### Task statement
Search the material below for the string "side" and list each line that holds it.

** Opening Given data block **

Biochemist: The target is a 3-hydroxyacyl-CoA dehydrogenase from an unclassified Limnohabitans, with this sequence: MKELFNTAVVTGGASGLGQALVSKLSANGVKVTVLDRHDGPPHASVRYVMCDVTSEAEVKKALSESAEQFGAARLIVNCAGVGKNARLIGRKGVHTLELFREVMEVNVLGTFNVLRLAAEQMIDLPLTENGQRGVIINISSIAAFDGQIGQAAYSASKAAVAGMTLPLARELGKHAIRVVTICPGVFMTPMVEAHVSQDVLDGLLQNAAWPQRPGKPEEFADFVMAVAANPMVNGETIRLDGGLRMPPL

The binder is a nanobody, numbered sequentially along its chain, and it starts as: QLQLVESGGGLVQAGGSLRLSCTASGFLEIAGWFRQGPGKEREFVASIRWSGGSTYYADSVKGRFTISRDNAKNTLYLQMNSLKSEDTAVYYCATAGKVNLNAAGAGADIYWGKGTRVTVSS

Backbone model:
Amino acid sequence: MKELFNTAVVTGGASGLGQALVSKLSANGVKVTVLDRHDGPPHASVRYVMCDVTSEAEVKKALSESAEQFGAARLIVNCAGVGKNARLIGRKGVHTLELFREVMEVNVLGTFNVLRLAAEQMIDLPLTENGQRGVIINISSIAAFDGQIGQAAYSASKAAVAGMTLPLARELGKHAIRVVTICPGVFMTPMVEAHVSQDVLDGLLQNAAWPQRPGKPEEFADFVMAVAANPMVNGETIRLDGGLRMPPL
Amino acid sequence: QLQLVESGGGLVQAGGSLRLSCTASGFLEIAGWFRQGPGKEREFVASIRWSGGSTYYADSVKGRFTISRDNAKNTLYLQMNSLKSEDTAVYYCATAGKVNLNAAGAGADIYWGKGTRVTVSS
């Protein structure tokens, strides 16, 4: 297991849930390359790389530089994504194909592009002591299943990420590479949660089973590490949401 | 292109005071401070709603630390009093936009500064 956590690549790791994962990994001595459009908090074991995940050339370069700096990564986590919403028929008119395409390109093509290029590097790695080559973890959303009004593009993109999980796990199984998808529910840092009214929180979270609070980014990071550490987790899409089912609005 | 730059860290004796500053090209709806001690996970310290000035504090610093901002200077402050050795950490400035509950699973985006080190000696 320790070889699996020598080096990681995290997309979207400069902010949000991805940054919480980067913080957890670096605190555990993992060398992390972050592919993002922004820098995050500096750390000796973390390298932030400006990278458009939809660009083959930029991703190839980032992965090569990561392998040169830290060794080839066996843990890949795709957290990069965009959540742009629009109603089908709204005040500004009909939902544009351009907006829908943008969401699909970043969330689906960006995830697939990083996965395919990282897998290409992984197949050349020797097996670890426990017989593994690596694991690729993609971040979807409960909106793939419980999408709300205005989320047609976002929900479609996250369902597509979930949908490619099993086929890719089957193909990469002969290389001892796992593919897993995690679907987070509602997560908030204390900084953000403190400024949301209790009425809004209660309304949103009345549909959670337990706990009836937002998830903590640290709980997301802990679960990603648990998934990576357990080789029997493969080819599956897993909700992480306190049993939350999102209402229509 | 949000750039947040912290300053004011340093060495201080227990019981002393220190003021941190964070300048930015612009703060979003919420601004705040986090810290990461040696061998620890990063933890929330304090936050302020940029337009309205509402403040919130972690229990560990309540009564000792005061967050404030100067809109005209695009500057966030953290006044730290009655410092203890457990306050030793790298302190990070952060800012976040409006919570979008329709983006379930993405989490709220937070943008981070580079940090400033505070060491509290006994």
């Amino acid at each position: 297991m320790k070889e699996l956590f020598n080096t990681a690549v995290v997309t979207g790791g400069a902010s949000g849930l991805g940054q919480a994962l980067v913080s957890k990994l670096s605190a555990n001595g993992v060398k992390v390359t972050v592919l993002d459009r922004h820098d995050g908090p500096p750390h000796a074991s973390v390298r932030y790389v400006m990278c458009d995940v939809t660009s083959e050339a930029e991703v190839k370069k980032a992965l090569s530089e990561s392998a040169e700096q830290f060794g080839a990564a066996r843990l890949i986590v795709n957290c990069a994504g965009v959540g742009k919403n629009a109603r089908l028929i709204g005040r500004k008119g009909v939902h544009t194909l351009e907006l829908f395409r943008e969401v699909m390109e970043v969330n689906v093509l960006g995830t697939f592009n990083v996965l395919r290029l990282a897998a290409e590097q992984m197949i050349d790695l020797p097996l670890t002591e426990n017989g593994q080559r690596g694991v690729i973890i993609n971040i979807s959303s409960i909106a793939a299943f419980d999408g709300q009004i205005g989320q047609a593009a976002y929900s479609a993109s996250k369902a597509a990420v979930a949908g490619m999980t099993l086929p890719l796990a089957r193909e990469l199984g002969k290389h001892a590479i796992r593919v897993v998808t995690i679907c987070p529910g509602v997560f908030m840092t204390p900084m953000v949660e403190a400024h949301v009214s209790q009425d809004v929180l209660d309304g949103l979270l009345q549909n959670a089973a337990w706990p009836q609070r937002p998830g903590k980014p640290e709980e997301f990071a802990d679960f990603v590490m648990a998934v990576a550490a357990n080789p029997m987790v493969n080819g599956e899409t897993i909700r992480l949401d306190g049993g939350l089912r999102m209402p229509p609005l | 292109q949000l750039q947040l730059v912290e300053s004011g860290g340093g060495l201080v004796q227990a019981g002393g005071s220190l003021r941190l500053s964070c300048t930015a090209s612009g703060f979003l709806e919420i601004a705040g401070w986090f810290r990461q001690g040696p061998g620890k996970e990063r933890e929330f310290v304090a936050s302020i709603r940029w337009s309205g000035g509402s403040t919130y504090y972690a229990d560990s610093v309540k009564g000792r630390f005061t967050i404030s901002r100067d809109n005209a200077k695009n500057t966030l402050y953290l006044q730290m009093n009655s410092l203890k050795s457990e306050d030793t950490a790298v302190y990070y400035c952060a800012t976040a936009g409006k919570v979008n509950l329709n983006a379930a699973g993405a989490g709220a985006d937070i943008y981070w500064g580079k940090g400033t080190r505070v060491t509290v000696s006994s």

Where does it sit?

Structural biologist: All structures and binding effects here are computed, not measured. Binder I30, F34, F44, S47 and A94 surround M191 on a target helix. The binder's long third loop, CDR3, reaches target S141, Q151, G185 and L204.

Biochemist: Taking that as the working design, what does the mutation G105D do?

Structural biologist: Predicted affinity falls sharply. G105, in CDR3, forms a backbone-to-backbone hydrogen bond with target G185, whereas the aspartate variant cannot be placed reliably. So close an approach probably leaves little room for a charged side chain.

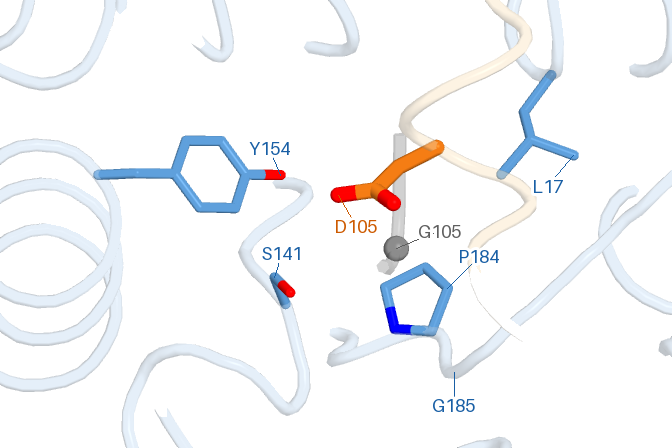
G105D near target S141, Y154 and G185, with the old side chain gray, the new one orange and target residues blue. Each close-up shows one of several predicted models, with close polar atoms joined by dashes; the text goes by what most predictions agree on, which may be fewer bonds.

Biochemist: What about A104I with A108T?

** Closing Given data block **

### Exercise response
Structural biologist: Predicted affinity falls sharply. G105, in CDR3, forms a backbone-to-backbone hydrogen bond with target G185, whereas the aspartate variant cannot be placed reliably. So close an approach probably leaves little room for a charged side chain.
G105D near target S141, Y154 and G185, with the old side chain gray, the new one orange and target residues blue. Each close-up shows one of several predicted models, with close polar atoms joined by dashes; the text goes by what most predictions agree on, which may be fewer bonds.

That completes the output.